The patient was administered zinc sulfate 5 mg/kg body weight (50 mg daily). After 2 weeks of administration, the skin lesions showed signs of improvement. It was observed that his serum zinc level was improved to 103 μg/dL, when measured 1 month later.

8 Zinc Deficiency Similarities to AE in Infants (Eighth Patient)

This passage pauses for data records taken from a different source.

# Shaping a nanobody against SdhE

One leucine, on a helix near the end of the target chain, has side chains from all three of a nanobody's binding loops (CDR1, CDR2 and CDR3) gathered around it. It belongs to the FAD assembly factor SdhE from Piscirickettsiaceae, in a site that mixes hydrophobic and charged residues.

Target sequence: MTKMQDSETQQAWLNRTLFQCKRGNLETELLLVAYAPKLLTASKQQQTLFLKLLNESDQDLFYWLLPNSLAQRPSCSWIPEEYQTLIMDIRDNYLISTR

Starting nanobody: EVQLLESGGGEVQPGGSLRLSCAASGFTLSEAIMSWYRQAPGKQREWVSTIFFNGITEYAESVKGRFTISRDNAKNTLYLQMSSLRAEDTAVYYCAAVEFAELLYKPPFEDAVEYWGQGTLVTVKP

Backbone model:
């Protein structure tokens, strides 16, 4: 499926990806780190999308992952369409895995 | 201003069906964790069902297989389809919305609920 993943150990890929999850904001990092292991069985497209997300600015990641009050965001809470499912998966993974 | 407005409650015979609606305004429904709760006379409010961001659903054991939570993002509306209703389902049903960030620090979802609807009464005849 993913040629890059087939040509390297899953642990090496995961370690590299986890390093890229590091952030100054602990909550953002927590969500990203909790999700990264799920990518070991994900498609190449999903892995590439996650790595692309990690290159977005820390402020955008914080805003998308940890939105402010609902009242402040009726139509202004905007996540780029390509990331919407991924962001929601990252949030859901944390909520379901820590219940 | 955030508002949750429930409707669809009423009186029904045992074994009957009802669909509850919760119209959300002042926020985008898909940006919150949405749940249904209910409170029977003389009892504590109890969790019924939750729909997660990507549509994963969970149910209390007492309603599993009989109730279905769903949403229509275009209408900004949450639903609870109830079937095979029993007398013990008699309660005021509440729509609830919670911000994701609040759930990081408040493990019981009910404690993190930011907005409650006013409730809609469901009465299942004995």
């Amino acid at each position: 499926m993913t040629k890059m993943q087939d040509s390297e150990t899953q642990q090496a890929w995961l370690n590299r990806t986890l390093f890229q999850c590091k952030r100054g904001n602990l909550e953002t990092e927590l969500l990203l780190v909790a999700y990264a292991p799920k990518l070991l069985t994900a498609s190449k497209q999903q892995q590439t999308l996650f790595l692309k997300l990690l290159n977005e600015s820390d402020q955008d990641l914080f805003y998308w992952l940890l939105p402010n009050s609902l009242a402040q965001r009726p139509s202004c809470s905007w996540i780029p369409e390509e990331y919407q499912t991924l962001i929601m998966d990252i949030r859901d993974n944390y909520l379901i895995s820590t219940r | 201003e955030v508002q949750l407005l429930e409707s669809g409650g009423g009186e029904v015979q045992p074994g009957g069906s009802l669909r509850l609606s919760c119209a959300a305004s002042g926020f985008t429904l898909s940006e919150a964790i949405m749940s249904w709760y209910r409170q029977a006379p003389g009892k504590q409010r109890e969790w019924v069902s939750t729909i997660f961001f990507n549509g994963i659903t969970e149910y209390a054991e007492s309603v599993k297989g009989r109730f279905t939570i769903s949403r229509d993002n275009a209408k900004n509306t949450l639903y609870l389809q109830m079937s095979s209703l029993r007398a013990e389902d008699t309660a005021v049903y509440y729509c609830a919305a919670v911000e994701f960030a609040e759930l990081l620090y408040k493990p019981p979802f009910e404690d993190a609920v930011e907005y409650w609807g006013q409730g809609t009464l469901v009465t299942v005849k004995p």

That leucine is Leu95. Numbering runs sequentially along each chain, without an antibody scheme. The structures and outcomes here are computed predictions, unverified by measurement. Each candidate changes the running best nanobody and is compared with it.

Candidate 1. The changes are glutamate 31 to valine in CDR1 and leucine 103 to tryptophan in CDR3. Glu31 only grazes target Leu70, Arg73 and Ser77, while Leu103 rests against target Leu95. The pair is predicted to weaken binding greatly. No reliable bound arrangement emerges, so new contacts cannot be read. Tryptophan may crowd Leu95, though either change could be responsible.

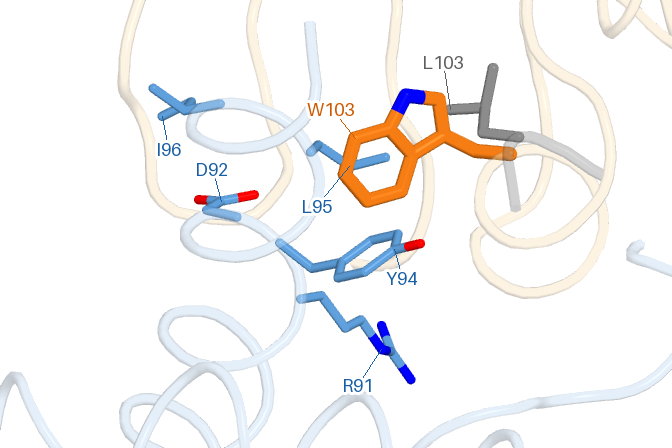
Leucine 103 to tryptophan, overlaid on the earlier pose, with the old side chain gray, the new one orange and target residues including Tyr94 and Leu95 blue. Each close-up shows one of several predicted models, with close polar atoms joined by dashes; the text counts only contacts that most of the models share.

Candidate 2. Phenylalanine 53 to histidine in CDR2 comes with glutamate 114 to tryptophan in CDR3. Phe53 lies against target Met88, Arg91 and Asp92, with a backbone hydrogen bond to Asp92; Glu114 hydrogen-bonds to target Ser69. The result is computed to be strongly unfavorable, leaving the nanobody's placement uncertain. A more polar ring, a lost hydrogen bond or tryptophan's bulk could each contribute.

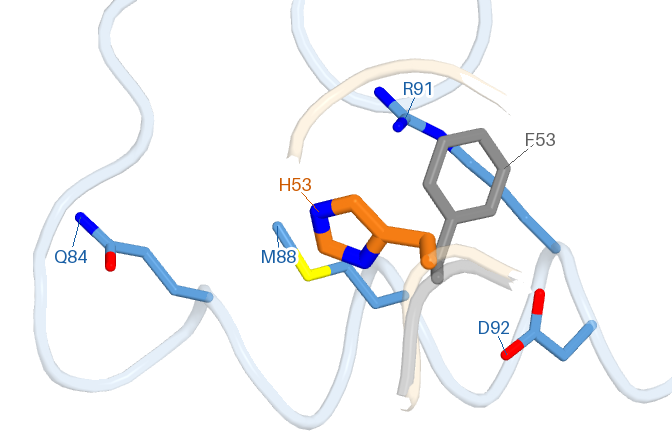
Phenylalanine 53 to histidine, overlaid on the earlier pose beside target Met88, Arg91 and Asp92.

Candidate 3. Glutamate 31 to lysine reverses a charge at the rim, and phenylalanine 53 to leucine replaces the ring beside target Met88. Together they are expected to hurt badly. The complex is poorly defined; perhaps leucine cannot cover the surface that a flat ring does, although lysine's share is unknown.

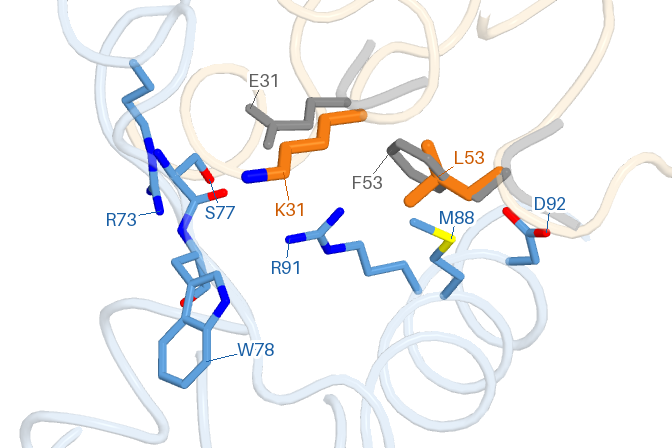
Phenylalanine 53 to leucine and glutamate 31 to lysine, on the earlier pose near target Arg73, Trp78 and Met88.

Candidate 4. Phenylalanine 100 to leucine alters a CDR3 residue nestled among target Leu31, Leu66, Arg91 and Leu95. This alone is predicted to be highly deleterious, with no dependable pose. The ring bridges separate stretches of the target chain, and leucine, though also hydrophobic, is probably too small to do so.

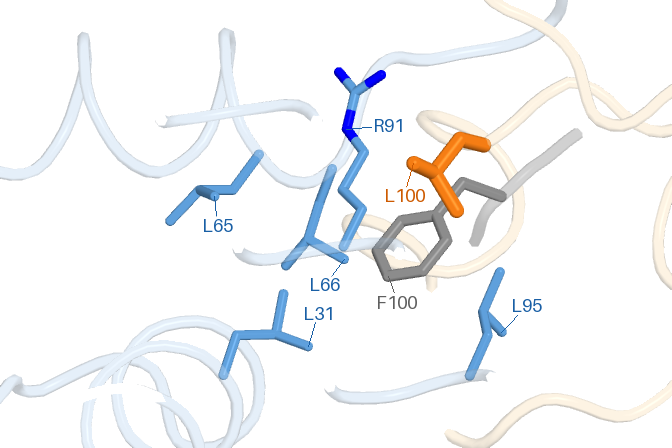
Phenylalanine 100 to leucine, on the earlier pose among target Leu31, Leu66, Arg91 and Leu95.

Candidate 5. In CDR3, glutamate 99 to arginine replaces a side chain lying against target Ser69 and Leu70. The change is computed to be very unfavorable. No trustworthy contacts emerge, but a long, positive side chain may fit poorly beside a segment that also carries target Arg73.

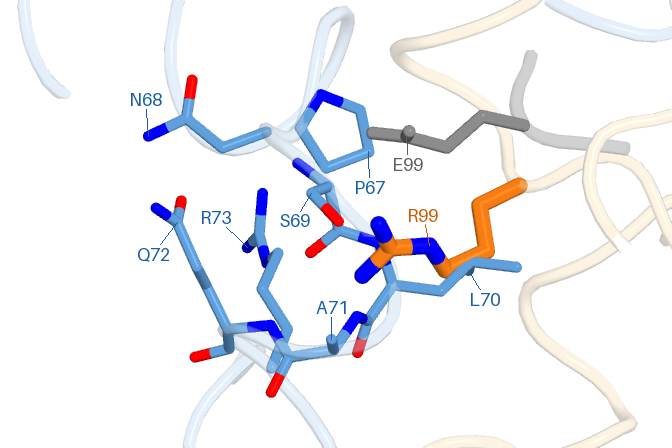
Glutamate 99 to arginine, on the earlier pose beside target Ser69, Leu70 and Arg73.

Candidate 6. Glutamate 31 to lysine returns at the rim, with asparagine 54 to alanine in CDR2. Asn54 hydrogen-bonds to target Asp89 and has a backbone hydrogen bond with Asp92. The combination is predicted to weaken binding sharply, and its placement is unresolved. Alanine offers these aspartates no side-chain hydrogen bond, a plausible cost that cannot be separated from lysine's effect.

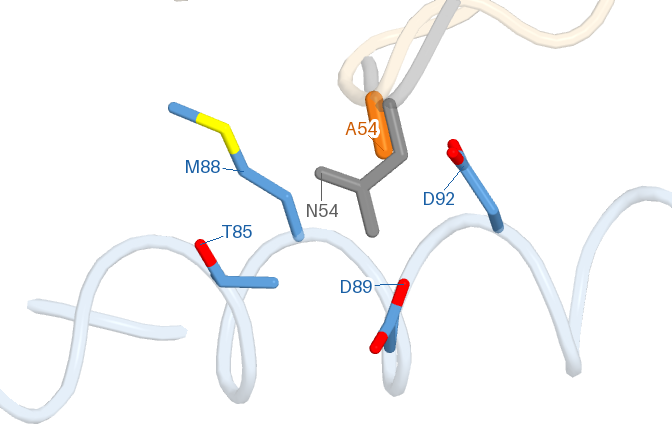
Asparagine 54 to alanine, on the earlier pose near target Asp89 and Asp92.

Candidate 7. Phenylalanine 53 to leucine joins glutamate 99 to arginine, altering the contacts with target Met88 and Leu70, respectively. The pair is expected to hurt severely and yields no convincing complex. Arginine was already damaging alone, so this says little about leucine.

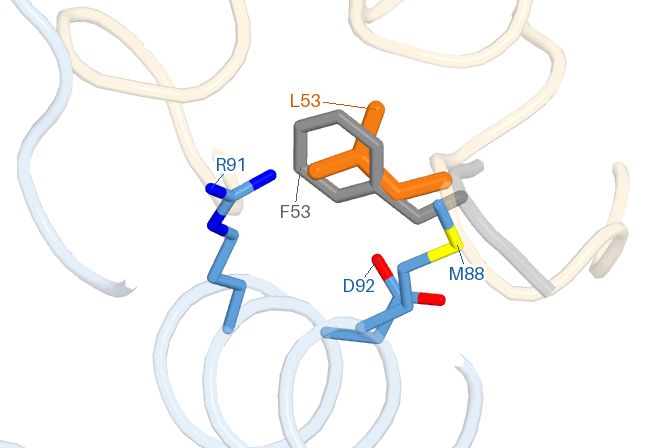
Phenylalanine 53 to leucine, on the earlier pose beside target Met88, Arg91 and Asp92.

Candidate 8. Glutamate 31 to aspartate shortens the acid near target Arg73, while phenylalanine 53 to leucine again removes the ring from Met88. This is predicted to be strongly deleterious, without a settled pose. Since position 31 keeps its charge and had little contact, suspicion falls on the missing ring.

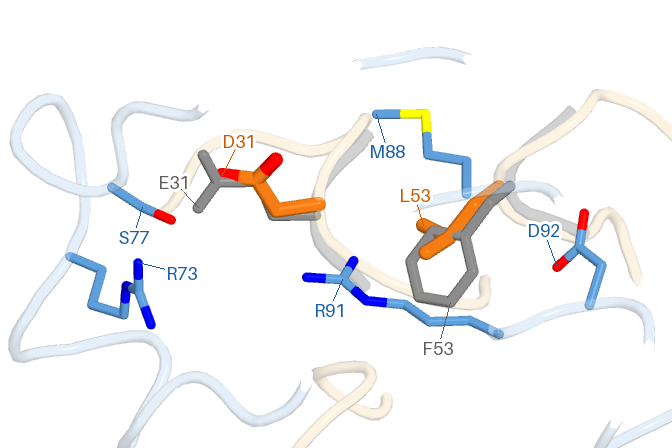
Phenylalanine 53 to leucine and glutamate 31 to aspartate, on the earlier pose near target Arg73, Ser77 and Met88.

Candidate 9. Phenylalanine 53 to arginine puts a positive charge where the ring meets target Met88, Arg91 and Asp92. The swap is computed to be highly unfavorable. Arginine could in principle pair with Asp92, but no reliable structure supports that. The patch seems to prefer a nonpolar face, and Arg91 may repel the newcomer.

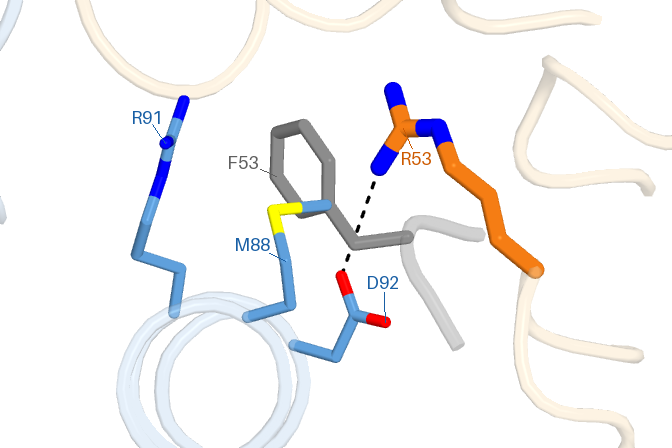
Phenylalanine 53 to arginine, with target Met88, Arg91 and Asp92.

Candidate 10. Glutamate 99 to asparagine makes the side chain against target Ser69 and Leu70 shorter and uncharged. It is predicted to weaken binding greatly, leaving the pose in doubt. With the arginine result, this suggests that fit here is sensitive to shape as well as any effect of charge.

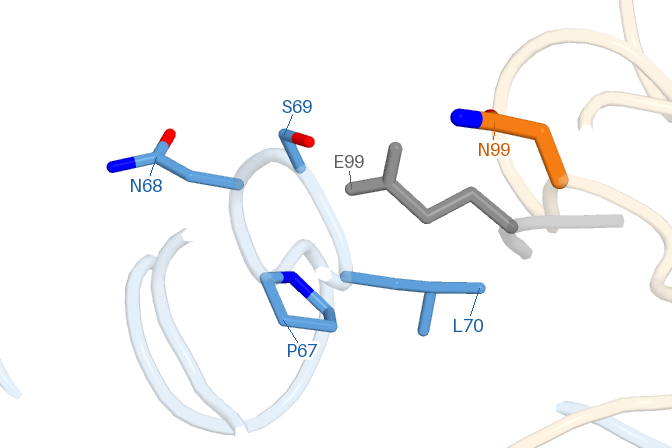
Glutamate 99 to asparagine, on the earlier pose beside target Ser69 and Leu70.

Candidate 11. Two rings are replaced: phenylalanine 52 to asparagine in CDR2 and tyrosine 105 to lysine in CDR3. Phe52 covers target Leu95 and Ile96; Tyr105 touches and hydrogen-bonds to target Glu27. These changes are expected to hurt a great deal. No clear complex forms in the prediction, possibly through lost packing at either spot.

The patient was a 15-week-old infant with the symptoms of skin rash, loss of appetite, and diarrhea. The skin rash did not respond to topical steroid treatment, antibiotics, antifungal, or protective creams. The patient was born prematurely at 35 weeks with normal skin. His parents were not blood-related and his growth chart was normal. From birth he was exclusively breastfed, and his parents did not report any history of specific disease or disorders. Additionally, the patient’s sibling was reported to be healthy and had no history of skin disease. The examinations showed psoriasiform plaques in the groin and peripheral scaling. There were also circular patches observed on both of his cheeks and lips. Dark red psoriasiform plaques were also spotted on the surface of occipital in the posterior hairline, similar to the rashes present around the eyes and mouth. Furthermore, the patient was diagnosed with zinc deficiency since his plasma levels of zinc were at 3 μg/L (normal range is 11–24 μg/L). Oral zinc treatment (22.5 mg/day) resulted in rapid, successful improvements in symptoms: patient’s appetite, dermatitis on his chest, other skin eruption, and diarrhea were all showing signs of improvement within 5 days of treatment. This case is suggestive of a transient form of zinc deficiency in and not hereditary AE.